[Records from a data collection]

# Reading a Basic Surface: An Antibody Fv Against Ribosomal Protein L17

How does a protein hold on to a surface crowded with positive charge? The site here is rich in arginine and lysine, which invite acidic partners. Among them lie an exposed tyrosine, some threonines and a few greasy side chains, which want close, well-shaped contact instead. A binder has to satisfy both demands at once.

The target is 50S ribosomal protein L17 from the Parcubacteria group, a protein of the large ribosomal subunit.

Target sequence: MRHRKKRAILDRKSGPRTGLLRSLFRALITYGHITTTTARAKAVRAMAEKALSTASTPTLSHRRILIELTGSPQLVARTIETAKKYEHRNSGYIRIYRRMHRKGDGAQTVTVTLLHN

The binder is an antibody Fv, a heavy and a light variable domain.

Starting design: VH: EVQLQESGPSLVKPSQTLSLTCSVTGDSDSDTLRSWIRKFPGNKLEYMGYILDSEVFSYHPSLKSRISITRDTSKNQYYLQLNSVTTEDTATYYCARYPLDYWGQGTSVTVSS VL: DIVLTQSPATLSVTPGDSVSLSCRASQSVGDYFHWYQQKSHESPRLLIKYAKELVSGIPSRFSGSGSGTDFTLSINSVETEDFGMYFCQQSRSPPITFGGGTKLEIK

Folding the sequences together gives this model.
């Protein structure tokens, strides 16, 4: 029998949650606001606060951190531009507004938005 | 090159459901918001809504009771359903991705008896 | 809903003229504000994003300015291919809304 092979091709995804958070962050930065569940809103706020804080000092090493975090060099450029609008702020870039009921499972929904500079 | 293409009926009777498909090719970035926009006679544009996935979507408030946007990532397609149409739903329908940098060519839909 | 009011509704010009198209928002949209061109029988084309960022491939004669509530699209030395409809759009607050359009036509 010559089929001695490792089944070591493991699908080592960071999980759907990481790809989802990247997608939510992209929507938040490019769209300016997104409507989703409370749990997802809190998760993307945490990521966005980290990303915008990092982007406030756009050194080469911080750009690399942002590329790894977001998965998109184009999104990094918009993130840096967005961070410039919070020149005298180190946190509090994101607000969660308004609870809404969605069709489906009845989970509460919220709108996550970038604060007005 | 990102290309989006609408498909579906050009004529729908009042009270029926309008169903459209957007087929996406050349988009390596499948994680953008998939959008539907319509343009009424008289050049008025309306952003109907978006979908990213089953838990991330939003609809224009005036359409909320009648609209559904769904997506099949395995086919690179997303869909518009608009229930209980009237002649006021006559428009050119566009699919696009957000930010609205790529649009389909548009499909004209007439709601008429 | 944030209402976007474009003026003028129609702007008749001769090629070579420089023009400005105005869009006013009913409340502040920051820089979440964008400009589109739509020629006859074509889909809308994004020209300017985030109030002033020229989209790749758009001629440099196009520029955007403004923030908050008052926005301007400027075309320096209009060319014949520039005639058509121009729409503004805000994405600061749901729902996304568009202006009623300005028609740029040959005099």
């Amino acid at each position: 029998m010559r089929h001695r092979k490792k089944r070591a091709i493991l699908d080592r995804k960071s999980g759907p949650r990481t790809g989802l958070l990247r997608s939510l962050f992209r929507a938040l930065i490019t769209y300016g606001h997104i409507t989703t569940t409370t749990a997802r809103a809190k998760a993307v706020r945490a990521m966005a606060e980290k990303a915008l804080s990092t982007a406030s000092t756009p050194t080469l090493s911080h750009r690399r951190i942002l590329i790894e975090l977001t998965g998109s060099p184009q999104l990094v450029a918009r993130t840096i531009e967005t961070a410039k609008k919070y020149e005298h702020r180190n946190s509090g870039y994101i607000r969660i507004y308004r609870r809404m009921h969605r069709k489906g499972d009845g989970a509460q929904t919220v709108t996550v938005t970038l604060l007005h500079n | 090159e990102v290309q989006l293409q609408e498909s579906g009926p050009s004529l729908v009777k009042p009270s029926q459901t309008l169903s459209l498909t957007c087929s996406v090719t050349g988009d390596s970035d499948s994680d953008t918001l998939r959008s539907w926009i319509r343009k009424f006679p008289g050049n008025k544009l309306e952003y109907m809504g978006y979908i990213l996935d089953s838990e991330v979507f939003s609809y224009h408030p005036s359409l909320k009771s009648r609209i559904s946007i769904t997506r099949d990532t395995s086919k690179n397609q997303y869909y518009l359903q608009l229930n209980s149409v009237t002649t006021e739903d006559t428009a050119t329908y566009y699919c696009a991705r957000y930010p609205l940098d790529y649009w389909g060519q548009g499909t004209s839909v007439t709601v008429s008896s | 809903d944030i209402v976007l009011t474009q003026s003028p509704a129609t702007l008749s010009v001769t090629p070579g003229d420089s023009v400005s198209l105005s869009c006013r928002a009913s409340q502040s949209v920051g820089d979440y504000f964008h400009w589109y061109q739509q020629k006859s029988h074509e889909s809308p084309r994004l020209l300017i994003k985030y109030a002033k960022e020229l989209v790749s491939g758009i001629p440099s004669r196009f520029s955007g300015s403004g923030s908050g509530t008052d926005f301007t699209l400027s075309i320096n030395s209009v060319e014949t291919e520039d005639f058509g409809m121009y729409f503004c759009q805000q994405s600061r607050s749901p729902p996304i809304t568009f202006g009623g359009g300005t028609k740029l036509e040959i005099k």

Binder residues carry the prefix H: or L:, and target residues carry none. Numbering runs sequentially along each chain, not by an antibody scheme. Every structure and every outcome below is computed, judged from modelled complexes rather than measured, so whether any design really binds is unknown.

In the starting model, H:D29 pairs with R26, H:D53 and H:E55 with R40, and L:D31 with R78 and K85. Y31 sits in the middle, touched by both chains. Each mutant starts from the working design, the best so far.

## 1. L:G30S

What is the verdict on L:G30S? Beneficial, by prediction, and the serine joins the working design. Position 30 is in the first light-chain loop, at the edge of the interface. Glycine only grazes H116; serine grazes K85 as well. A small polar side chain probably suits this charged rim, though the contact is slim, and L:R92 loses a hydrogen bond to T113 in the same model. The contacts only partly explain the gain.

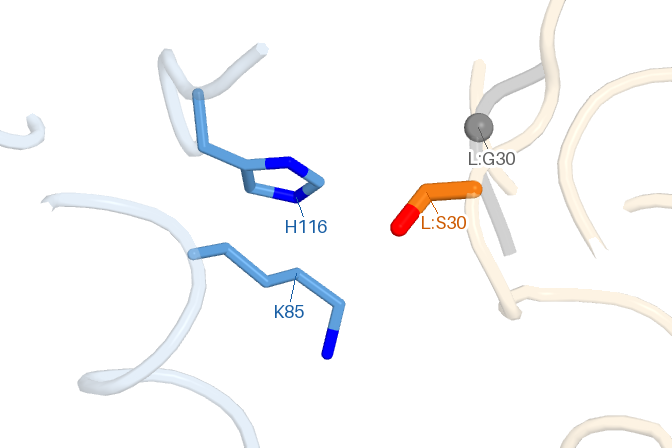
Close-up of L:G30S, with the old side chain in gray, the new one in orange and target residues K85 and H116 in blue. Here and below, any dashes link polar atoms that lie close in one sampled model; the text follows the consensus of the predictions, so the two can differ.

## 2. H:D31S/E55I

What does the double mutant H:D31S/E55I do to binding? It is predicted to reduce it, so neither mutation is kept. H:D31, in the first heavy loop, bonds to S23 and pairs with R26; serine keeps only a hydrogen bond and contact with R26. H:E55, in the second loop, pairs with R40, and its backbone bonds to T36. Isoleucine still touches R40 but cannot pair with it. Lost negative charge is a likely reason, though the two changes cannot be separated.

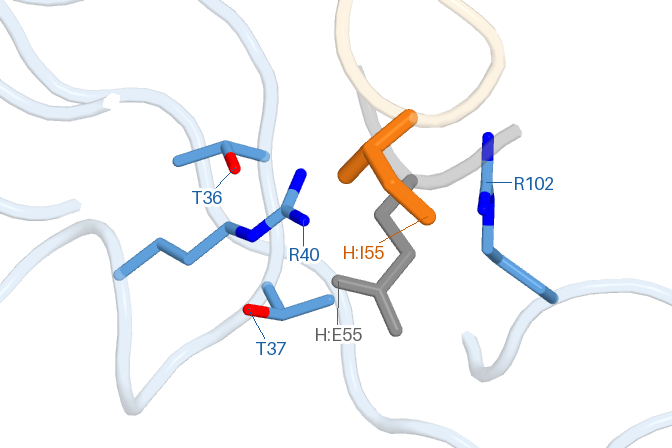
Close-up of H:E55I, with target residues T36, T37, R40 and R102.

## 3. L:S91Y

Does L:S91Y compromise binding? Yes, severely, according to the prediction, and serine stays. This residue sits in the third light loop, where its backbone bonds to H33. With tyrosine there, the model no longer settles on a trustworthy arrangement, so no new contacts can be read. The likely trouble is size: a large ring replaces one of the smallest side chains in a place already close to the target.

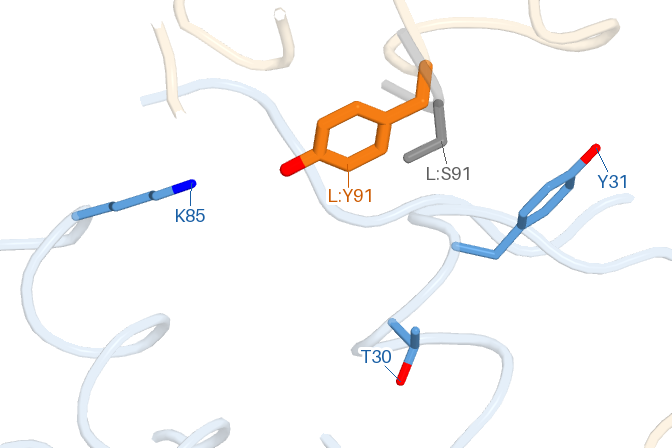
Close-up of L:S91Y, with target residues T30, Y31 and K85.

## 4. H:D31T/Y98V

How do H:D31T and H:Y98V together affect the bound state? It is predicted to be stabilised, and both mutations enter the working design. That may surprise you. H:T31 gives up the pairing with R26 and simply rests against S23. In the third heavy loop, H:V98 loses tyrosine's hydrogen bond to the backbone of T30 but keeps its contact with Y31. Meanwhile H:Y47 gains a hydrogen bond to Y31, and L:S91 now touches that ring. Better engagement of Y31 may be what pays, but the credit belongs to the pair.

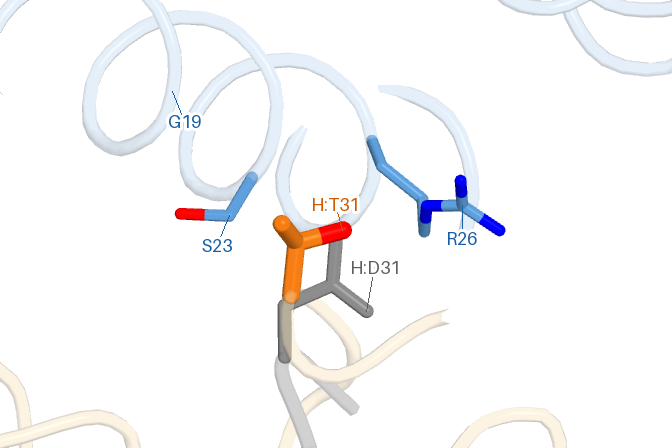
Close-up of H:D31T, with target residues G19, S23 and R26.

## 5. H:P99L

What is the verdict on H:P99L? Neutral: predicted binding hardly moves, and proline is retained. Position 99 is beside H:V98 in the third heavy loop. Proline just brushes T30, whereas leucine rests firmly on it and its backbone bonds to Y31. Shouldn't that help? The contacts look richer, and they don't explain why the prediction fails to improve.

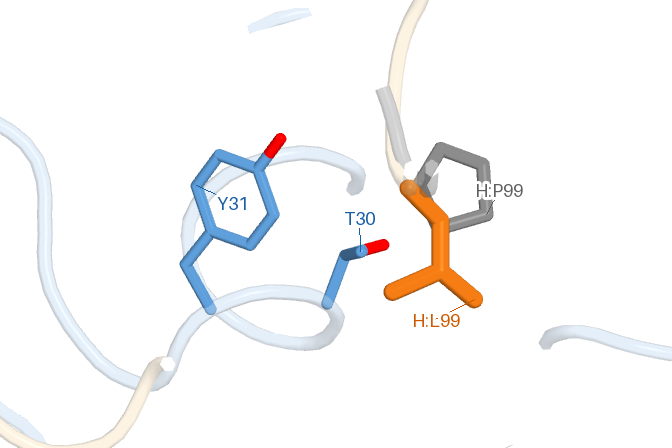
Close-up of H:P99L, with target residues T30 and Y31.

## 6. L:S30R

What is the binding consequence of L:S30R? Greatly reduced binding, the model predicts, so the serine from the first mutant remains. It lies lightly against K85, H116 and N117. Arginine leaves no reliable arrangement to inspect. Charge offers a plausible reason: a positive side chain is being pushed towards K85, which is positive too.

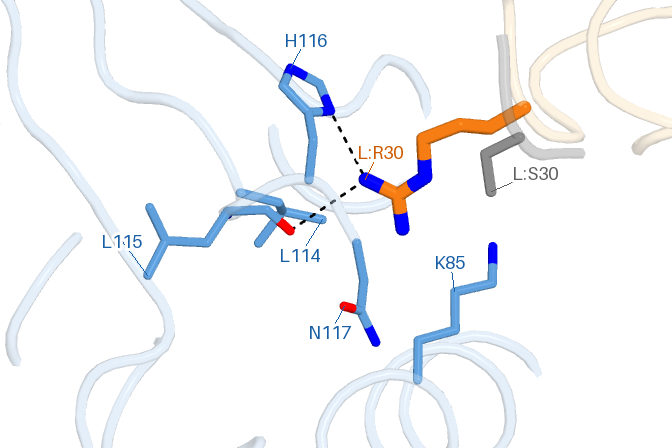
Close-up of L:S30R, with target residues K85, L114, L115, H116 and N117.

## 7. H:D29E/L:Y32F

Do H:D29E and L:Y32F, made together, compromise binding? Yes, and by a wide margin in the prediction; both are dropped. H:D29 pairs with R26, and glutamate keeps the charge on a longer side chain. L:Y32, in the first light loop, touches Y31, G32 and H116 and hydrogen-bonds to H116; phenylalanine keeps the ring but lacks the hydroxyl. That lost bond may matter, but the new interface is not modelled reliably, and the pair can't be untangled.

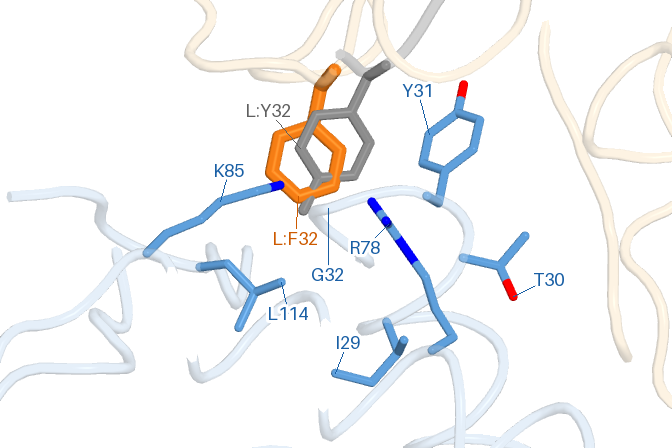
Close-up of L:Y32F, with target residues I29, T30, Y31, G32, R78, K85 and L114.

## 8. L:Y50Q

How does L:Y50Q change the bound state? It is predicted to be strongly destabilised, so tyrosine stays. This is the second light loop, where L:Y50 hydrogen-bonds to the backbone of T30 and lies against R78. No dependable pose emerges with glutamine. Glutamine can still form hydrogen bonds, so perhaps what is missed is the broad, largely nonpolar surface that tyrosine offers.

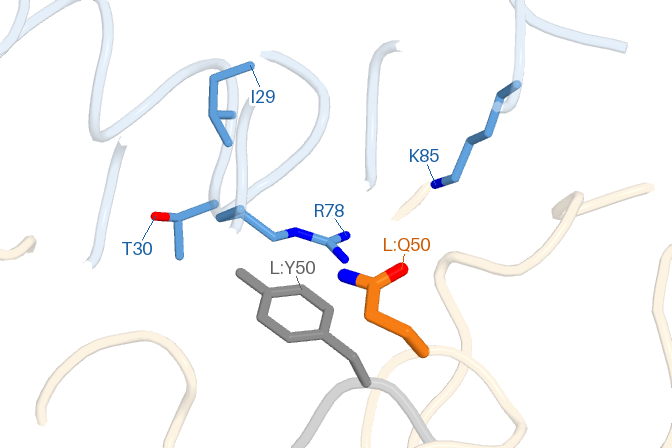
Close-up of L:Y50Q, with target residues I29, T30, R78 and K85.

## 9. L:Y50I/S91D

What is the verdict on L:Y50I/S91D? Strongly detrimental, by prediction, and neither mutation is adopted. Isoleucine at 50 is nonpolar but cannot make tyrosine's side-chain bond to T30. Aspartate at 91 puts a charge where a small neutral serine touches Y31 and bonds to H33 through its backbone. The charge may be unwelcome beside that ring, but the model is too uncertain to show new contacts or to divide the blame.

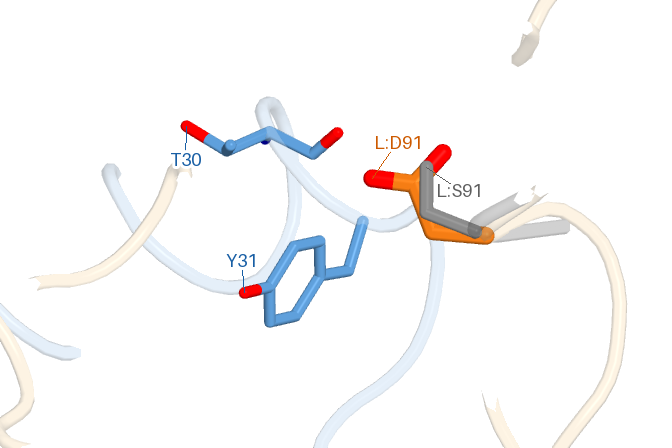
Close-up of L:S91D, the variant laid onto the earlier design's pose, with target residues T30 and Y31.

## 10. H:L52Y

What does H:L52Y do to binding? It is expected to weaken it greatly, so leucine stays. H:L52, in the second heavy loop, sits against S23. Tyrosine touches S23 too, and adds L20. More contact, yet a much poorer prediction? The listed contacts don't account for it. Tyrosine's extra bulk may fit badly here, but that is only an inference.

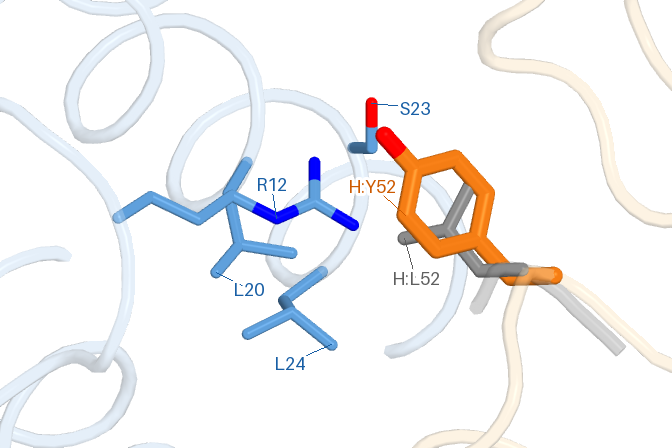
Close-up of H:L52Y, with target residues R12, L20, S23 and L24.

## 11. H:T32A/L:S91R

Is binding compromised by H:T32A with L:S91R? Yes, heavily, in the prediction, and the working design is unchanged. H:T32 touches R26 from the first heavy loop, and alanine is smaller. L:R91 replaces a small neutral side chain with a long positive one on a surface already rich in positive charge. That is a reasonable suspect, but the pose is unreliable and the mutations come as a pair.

> [What the task asks]: Give back, word for word, only the lines above from the line holding "The binder is" to the line holding "Folding the sequences", both included.

> [Solved problem]:
The binder is an antibody Fv, a heavy and a light variable domain.

Starting design: VH: EVQLQESGPSLVKPSQTLSLTCSVTGDSDSDTLRSWIRKFPGNKLEYMGYILDSEVFSYHPSLKSRISITRDTSKNQYYLQLNSVTTEDTATYYCARYPLDYWGQGTSVTVSS VL: DIVLTQSPATLSVTPGDSVSLSCRASQSVGDYFHWYQQKSHESPRLLIKYAKELVSGIPSRFSGSGSGTDFTLSINSVETEDFGMYFCQQSRSPPITFGGGTKLEIK

Folding the sequences together gives this model.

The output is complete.